Vragen en Antwoorden

BELGISCHE SENAAT


Bulletin 3-30

ZITTING 2004-2005

Vragen van de Senatoren en antwoorden van de Ministers

(N.): Vraag gesteld in 't Nederlands - (Fr.): Vraag gesteld in 't Frans


Vice-eerste minister en minister van Justitie

Vraag nr. 3-1698 van mevrouw Van dermeersch d.d. 5 november 2004 (N.) :
Bejaardenmishandeling. — Toename.

Het « Vlaams Meldpunt voor ouderenmishandeling » stelt dat het aantal meldingen van bejaardenmishandeling de jongste twee jaar verdrievoudigd is in Vlaanderen. Er wordt vermoed dat er in Vlaanderen ongeveer 2 000 bejaarden psychisch of fysiek worden misbruikt.

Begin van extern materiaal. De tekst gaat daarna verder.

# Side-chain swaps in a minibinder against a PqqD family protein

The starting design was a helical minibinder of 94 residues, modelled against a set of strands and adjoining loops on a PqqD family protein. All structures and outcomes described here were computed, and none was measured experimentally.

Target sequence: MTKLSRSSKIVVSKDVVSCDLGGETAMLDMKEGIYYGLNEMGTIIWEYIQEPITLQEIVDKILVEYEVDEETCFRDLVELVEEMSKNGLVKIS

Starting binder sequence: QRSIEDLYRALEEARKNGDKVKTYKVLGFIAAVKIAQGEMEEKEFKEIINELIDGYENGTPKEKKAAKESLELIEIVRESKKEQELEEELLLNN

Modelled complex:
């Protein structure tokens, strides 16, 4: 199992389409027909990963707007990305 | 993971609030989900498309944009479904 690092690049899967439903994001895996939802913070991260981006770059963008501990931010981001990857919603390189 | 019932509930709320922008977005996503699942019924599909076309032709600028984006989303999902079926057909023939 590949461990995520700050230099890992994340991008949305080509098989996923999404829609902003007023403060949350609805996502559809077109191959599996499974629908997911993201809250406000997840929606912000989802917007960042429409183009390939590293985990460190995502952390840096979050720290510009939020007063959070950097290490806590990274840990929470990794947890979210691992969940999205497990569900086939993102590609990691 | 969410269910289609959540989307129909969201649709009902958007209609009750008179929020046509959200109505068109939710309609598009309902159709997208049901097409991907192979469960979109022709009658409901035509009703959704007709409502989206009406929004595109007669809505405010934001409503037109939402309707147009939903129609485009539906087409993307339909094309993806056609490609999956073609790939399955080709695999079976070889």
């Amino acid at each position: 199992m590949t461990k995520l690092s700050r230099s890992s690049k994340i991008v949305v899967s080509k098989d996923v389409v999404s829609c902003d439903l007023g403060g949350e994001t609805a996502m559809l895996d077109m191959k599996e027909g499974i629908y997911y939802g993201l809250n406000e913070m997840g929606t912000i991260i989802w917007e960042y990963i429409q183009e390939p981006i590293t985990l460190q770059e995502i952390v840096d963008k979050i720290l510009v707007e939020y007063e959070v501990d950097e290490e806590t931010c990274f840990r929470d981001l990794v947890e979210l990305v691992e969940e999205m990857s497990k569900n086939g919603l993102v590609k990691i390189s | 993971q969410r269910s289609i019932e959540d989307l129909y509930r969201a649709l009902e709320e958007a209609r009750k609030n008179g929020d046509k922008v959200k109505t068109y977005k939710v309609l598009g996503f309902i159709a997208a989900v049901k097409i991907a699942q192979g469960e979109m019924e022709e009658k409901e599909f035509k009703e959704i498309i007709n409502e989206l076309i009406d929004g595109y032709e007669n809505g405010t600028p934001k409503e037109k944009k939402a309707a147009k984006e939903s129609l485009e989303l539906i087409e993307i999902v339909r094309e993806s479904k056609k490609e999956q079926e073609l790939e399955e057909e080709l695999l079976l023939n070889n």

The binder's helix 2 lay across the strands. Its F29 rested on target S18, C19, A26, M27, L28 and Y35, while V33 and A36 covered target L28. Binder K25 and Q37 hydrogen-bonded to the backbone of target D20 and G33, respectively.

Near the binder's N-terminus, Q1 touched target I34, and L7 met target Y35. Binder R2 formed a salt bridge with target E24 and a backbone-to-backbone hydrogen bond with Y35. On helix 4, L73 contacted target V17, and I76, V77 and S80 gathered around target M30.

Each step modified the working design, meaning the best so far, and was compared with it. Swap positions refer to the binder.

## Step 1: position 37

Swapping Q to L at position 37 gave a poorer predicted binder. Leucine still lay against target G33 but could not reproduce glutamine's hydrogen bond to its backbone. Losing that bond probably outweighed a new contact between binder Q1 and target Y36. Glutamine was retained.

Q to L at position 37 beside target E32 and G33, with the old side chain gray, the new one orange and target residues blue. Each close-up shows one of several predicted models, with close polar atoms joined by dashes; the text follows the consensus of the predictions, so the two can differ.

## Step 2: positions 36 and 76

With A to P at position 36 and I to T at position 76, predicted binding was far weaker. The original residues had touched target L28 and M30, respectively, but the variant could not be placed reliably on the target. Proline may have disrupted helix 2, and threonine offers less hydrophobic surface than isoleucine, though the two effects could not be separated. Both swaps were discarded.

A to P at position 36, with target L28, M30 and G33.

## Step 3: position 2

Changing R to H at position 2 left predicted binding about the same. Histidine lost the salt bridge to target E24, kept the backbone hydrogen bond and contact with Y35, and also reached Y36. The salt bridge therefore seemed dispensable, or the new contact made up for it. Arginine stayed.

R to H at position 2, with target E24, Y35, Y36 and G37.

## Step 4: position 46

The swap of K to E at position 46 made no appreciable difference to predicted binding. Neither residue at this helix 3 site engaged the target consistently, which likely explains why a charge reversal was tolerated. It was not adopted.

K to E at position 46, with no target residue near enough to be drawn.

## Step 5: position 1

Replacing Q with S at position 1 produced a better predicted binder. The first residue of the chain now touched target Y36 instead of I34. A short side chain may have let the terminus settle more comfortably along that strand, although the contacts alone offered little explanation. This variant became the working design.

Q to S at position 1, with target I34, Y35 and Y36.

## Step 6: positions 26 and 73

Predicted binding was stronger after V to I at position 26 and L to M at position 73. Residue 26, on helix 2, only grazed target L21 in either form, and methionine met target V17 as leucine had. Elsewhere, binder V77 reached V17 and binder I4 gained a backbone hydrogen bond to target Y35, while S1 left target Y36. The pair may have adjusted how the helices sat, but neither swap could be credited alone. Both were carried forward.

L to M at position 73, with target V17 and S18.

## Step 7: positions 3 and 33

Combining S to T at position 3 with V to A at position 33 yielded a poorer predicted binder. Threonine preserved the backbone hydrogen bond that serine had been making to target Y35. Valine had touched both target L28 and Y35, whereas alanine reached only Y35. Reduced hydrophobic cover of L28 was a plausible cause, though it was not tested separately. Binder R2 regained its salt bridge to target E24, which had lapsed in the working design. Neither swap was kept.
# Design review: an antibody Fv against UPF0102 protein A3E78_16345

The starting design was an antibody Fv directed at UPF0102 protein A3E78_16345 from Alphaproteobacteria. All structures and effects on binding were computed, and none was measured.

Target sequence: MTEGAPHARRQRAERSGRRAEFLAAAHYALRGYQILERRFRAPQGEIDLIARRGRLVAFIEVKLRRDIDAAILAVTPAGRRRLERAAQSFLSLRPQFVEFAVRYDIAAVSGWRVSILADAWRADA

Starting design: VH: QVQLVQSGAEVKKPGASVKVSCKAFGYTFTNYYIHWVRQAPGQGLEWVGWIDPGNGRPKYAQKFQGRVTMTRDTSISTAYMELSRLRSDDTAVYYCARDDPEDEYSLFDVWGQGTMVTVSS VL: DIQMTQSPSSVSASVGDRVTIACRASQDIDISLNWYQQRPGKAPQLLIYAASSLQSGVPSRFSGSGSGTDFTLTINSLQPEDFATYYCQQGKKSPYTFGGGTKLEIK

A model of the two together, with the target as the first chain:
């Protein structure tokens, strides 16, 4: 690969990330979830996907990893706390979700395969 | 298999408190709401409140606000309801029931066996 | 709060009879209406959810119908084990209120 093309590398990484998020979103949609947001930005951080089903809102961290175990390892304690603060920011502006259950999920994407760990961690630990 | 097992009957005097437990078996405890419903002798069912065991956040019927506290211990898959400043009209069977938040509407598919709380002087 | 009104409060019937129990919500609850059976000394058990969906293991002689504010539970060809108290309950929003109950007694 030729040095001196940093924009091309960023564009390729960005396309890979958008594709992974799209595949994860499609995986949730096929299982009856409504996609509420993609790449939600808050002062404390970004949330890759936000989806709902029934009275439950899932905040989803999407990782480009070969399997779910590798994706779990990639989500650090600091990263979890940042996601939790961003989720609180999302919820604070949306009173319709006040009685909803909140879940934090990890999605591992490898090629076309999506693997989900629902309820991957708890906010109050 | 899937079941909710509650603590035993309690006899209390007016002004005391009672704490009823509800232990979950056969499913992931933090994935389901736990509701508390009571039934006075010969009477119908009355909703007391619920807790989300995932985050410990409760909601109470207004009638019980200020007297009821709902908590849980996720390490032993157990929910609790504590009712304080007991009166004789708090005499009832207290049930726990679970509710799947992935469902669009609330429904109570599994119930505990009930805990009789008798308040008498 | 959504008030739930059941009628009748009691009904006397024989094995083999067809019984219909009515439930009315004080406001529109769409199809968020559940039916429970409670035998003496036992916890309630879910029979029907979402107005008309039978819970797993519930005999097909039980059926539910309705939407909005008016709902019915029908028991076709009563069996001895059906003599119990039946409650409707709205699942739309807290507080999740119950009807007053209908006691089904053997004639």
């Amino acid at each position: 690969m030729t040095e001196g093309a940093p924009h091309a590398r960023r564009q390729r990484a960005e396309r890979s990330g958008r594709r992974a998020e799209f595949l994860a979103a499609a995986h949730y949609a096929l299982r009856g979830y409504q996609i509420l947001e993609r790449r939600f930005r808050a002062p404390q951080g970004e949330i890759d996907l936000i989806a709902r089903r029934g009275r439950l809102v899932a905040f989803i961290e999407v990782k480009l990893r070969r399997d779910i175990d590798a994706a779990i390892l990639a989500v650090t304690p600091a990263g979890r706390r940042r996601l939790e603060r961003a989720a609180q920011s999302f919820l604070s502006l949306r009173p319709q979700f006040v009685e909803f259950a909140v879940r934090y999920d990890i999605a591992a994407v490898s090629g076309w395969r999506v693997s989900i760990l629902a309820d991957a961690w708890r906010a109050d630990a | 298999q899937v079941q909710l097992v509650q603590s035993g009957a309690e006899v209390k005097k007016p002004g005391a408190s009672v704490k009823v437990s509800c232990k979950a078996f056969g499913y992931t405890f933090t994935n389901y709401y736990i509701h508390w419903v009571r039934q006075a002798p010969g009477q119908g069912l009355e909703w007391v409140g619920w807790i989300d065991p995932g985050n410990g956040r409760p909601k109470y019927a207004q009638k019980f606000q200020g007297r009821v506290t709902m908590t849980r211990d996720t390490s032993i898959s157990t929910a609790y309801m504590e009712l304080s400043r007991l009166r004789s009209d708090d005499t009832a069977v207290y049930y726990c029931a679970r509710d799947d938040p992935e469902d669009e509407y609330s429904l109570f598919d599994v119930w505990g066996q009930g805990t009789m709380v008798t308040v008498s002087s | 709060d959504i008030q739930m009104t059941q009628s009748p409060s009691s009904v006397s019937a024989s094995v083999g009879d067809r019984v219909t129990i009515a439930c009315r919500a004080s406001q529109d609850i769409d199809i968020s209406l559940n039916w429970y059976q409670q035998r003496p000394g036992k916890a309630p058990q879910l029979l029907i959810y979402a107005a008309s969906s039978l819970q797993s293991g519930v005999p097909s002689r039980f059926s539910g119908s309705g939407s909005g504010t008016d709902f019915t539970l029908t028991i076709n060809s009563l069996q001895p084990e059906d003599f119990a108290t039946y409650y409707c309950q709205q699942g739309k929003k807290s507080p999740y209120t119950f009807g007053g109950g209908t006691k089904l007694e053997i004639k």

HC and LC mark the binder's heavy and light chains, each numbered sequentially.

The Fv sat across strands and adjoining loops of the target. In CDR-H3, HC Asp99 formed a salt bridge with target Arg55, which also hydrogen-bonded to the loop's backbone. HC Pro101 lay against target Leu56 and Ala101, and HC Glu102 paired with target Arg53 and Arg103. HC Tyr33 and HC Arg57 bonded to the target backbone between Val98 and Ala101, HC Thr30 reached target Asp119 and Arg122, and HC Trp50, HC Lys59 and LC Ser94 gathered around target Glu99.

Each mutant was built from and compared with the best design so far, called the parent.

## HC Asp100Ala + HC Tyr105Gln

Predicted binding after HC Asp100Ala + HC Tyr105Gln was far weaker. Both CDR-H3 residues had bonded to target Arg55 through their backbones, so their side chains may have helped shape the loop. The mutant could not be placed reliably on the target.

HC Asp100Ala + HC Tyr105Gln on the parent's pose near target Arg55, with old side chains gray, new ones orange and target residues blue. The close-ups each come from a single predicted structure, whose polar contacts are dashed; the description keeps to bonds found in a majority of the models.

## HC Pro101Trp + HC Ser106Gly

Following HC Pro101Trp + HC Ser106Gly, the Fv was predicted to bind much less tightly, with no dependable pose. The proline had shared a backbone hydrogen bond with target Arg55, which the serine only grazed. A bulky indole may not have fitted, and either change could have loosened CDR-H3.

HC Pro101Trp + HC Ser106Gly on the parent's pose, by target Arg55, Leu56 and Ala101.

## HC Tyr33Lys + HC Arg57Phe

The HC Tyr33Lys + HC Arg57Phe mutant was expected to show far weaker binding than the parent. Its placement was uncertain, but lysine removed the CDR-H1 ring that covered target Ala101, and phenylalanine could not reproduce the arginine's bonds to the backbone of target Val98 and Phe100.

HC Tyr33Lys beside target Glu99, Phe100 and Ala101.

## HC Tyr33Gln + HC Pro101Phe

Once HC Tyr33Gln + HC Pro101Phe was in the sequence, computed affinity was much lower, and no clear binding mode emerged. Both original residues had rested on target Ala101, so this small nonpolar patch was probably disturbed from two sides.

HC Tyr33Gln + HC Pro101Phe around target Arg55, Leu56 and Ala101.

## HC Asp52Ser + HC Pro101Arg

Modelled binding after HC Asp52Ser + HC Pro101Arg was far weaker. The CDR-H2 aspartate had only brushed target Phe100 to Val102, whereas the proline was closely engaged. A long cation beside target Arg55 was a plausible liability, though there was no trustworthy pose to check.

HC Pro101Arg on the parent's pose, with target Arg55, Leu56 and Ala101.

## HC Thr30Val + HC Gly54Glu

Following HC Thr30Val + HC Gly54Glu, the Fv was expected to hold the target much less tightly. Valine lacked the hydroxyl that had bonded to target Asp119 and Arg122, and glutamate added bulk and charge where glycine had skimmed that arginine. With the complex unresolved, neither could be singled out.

Internationale studies schatten het aantal mishandelde bejaarden op 25 %. Waarschijnlijk ligt het echte aantal nog een stuk hoger, omdat in die studies enkel bejaarden die zelf meldingen doen, worden opgenomen.

Hulpbehoevende ouderen zijn vaak overgeleverd aan de goede wil van hun omgeving. Het misbruik en de verwaarlozing blijft daarom vaak verborgen achter vier muren. De helft van de « daders » zijn de kinderen of kleinkinderen, in een kwart van de gevallen is het de partner of een ander familielid.

Mishandeling komt vaker voor naarmate een bejaarde meer afhankelijk wordt van andere personen.

Daarom deze vragen :

a) Is u op de hoogte van het toenemende probleem van ouderenmishandeling ?

b) Houden justitie en de parketten statistieken bij van de aangifte van fysisch of psychisch geweld in het kader van ouderenmishandeling en zo ja, welke trend vinden we daarin de laatste jaren weer ?

c) Welke maatregelen worden er genomen om deze problematiek tegen te gaan, inzonderheid wat de vervolging van deze strafbare feiten betreft ?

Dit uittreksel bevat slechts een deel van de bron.